**DESCRIPTION OF THE TASK**
What you write must match, character for character, the lines from the one with "Binder residues take" down to the one with "L:N33->S beside R10." in the listing below, minus its pictures.

**LISTED ENTRIES**
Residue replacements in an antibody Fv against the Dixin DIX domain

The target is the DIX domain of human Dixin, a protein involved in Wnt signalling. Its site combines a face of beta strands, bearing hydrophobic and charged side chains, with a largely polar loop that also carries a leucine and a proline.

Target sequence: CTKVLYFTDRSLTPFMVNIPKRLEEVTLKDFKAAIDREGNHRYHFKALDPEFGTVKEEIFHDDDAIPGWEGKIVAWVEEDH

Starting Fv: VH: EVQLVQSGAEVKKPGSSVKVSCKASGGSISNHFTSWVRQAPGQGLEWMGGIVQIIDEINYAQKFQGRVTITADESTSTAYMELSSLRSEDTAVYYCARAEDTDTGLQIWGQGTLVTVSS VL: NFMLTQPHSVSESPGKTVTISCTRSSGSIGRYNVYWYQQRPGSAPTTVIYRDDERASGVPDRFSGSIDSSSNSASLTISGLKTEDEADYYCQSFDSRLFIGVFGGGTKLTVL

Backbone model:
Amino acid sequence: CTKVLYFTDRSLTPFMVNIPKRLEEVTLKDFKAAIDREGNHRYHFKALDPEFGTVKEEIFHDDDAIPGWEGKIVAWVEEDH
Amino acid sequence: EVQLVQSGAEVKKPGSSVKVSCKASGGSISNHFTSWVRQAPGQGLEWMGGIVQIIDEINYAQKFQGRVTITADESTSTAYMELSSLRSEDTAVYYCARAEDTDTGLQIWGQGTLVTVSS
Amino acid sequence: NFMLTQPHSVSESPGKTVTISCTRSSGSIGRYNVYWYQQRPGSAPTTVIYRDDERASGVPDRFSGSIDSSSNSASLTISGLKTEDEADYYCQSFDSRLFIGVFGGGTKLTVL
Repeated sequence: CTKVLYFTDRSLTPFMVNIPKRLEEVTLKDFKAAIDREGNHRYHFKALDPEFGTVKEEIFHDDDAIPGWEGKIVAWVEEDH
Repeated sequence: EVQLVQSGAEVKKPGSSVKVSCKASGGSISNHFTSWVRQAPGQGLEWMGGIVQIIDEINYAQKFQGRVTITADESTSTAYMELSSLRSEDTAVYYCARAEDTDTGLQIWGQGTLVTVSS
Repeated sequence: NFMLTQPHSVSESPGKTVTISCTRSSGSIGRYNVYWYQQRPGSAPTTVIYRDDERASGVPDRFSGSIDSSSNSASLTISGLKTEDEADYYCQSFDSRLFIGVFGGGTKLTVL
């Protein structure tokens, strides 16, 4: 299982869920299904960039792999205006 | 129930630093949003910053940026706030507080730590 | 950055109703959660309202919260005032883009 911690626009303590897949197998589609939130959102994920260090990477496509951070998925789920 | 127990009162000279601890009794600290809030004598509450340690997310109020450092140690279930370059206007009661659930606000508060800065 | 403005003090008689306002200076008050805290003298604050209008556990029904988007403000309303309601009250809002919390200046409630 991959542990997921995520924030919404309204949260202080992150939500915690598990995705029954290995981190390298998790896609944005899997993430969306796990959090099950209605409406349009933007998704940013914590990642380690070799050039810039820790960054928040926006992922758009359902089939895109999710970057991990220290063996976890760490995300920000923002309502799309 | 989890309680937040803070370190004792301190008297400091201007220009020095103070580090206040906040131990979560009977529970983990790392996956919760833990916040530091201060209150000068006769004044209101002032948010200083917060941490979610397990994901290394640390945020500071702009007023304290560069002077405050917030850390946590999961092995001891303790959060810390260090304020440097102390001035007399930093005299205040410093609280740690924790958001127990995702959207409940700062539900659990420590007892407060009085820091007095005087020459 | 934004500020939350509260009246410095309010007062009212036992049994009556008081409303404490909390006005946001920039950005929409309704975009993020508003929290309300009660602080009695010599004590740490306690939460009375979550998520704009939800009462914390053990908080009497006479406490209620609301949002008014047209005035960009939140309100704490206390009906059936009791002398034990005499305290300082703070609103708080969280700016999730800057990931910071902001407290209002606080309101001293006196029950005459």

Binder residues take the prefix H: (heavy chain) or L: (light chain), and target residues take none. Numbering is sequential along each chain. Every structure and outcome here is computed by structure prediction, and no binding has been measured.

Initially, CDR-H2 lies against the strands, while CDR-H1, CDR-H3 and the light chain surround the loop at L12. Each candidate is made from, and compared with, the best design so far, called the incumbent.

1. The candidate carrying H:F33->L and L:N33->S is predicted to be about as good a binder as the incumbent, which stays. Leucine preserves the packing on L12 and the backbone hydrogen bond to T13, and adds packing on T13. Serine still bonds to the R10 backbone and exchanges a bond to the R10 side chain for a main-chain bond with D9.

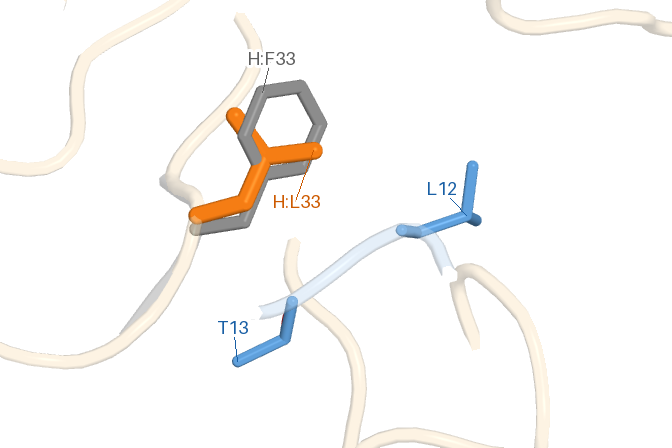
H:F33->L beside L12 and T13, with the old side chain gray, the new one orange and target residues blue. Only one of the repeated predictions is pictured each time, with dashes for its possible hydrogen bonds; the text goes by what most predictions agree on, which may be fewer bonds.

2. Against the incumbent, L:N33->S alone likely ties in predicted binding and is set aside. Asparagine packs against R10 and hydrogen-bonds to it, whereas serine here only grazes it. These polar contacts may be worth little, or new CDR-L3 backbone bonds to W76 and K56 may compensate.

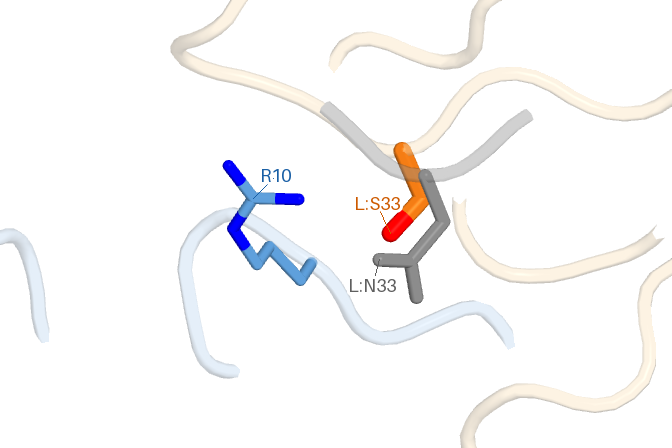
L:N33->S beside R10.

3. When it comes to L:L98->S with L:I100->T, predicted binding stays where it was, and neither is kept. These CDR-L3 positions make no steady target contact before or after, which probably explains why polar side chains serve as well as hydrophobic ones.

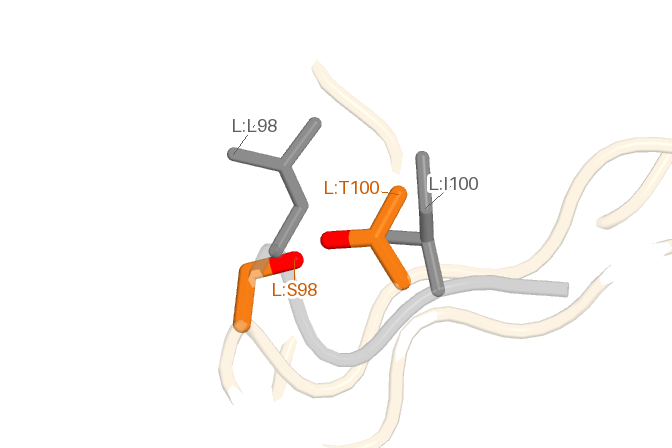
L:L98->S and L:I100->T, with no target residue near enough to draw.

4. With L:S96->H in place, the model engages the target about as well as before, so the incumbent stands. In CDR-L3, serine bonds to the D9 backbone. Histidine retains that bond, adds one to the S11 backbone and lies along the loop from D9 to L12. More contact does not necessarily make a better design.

**SOLVED EXERCISE**
Binder residues take the prefix H: (heavy chain) or L: (light chain), and target residues take none. Numbering is sequential along each chain. Every structure and outcome here is computed by structure prediction, and no binding has been measured.

Initially, CDR-H2 lies against the strands, while CDR-H1, CDR-H3 and the light chain surround the loop at L12. Each candidate is made from, and compared with, the best design so far, called the incumbent.

1. The candidate carrying H:F33->L and L:N33->S is predicted to be about as good a binder as the incumbent, which stays. Leucine preserves the packing on L12 and the backbone hydrogen bond to T13, and adds packing on T13. Serine still bonds to the R10 backbone and exchanges a bond to the R10 side chain for a main-chain bond with D9.

H:F33->L beside L12 and T13, with the old side chain gray, the new one orange and target residues blue. Only one of the repeated predictions is pictured each time, with dashes for its possible hydrogen bonds; the text goes by what most predictions agree on, which may be fewer bonds.

2. Against the incumbent, L:N33->S alone likely ties in predicted binding and is set aside. Asparagine packs against R10 and hydrogen-bonds to it, whereas serine here only grazes it. These polar contacts may be worth little, or new CDR-L3 backbone bonds to W76 and K56 may compensate.

L:N33->S beside R10.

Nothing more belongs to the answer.